There seem, in fact, to be two distinct kinds of (Aryan) Germans in these diaries: Nazi thugs who descend on Jews’ apartments, beat up the old women and men and steal the butter off the table before trashing the place; and “ordinary” Germans, even officials like local police who, when they had to visit the Jews Houses, doffed their hats, shook hands, apologized for the intrusion and even offered words of reassurance. One wonders how this could be the same country, never mind the same city. These “good” Germans give Victor hope, though by the end he believes the entire nation will have to be reeducated in the values he believes to have been essential to German culture dating back to the Enlightenment (he blames Romanticism for Nazism). He, happily, lives to see that day and even to reclaim his former professorship at the Technical University of Dresden, which lay then in the Soviet zone and becomes part of East Germany.

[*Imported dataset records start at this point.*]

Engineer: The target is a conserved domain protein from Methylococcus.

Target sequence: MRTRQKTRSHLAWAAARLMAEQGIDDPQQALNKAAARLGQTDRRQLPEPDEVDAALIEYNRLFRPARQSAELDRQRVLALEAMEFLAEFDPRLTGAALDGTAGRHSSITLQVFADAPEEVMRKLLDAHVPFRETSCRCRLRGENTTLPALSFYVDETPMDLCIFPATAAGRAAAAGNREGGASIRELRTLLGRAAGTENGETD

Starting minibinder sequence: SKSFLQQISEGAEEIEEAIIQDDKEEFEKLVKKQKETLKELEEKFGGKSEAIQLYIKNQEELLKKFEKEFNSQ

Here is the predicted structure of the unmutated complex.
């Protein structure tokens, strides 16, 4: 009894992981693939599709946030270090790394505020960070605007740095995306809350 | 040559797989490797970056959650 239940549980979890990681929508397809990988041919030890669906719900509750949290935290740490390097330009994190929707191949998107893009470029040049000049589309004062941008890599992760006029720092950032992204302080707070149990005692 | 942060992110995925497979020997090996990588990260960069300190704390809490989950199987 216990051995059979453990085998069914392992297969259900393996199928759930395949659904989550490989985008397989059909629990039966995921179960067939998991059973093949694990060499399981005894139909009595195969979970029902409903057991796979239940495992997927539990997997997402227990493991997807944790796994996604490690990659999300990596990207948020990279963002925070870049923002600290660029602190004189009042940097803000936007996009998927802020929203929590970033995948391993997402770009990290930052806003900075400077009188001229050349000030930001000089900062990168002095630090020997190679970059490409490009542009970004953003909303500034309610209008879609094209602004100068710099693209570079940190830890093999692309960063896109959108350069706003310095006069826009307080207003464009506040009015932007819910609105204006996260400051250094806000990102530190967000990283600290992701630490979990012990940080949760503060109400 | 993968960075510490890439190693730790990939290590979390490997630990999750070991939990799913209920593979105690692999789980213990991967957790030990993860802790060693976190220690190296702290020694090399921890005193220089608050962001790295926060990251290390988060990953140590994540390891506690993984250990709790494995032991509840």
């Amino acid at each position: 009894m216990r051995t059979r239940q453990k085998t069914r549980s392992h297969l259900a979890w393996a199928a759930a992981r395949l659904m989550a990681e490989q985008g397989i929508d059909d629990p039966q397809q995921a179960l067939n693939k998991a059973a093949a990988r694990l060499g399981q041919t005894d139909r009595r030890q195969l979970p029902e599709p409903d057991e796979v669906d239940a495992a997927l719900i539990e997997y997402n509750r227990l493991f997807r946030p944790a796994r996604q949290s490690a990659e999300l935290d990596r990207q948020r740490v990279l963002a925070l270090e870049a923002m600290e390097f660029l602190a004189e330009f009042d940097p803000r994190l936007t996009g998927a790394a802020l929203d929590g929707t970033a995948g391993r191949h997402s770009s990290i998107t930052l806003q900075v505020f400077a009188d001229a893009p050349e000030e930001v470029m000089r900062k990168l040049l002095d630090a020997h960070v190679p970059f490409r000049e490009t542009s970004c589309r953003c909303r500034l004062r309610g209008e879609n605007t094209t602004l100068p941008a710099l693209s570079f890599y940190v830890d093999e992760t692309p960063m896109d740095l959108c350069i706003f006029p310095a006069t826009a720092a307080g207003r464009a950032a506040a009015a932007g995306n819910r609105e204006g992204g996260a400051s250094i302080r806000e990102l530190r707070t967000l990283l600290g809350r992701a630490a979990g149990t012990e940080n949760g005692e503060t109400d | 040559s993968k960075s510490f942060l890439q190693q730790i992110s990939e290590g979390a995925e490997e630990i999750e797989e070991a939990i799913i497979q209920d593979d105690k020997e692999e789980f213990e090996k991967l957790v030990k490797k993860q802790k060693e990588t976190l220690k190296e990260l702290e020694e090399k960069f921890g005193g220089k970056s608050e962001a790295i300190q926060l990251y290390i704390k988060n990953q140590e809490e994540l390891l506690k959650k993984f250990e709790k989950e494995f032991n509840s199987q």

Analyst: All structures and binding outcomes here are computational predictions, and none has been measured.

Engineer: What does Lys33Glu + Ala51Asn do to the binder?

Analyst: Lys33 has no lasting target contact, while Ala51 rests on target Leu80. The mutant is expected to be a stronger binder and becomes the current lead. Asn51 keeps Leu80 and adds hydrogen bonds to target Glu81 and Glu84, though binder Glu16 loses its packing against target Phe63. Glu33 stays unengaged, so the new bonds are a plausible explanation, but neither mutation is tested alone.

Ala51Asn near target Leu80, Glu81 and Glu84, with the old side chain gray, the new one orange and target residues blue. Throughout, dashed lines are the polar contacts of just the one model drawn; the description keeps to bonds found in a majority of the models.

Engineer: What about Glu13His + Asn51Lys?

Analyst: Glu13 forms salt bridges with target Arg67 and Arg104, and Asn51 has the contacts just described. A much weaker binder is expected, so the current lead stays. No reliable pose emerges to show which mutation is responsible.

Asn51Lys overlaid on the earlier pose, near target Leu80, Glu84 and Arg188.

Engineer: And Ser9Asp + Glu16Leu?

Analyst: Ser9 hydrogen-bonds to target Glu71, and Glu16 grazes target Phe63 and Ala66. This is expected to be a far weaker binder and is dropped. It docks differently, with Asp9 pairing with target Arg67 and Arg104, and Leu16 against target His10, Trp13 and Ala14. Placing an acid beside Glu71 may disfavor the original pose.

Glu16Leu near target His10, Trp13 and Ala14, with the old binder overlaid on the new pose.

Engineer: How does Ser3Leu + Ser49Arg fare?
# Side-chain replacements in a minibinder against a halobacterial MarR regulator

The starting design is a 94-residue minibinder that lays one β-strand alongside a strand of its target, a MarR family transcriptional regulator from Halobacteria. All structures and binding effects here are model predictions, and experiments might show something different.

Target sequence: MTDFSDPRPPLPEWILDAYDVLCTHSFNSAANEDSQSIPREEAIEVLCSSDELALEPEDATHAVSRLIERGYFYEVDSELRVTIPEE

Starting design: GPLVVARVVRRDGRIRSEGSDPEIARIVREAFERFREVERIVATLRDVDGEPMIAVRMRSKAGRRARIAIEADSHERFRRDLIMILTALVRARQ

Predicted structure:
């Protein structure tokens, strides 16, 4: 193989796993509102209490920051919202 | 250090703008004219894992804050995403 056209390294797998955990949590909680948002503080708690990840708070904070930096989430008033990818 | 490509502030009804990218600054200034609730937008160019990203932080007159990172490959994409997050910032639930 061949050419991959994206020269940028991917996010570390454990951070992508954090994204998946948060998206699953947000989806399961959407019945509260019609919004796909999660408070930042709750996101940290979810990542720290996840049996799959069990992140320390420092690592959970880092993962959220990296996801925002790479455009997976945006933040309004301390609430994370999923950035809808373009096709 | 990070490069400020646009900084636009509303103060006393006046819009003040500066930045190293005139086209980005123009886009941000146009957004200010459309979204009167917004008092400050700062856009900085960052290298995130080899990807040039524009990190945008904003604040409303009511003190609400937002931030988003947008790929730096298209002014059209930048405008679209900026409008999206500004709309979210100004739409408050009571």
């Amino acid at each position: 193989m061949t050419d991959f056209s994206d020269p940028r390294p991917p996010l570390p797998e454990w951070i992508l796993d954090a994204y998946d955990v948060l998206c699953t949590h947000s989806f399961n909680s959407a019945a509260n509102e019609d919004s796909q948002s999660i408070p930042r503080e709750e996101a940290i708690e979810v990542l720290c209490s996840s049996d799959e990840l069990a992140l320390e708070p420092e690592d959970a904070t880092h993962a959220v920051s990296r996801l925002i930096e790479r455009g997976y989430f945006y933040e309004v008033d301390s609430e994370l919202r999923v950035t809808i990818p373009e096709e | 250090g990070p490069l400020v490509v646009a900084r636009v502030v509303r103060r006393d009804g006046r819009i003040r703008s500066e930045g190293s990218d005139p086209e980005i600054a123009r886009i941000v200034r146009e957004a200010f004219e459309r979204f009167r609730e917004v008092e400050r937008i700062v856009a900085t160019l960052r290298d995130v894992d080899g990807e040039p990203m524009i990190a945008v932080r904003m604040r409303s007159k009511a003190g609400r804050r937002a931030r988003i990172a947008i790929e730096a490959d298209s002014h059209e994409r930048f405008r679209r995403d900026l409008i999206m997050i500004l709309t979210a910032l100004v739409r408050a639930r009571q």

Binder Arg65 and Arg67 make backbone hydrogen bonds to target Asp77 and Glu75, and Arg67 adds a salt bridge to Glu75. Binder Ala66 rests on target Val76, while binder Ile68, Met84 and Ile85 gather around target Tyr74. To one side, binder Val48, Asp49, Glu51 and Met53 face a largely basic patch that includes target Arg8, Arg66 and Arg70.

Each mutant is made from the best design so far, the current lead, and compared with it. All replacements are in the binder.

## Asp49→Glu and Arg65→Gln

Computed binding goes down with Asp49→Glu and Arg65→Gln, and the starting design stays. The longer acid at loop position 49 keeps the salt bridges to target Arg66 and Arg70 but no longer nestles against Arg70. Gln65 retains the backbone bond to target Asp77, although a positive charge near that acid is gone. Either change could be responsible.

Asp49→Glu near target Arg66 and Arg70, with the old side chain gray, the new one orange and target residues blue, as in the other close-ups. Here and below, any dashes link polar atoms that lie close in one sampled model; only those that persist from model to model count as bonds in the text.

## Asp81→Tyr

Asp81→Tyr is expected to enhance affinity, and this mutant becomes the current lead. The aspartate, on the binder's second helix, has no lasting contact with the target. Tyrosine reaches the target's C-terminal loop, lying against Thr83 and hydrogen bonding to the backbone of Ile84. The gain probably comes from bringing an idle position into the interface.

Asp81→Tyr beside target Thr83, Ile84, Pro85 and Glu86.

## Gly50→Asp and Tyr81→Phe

One wonders why these diaries are not more widely read as firsthand witness for that horrific period of German history. Is it because life as Klemperer records it is too complex for our sound-bite culture (some of the older men in the Jews House cheer for the Wehrmacht — they had fought against the Brits and French in the first world war and can’t bring themselves to change sides). Is it because he insists early on that Zionism and Nazism are ideologically the same thing: blood = land? I keep expecting him to change his mind about Zionism after the slaughter of Jews goes into high gear in 1942-43, but he sticks to his guns. He fully expects to be one of the slaughtered, watches as his neighbors are taken away in twos and threes. He loses his faith in the Germany he believed in before 1933, but he never loses faith in the principles he believes that culture exemplified at its best.

It’s impossible to summarize a work as varied and rich as these diaries, never mind give a sense for the experience of living through those years vicariously with the Klemperers. The diaries end in 1945 with a return to their suburban home after living for several weeks as refugees in Bavaria. But that return is, of course, just another beginning. The volume of the diary that takes up where these two leave off extends as far as 1959 and was published in Britain, but not in the US. Klemperer died the following year, 1960, of a heart attack.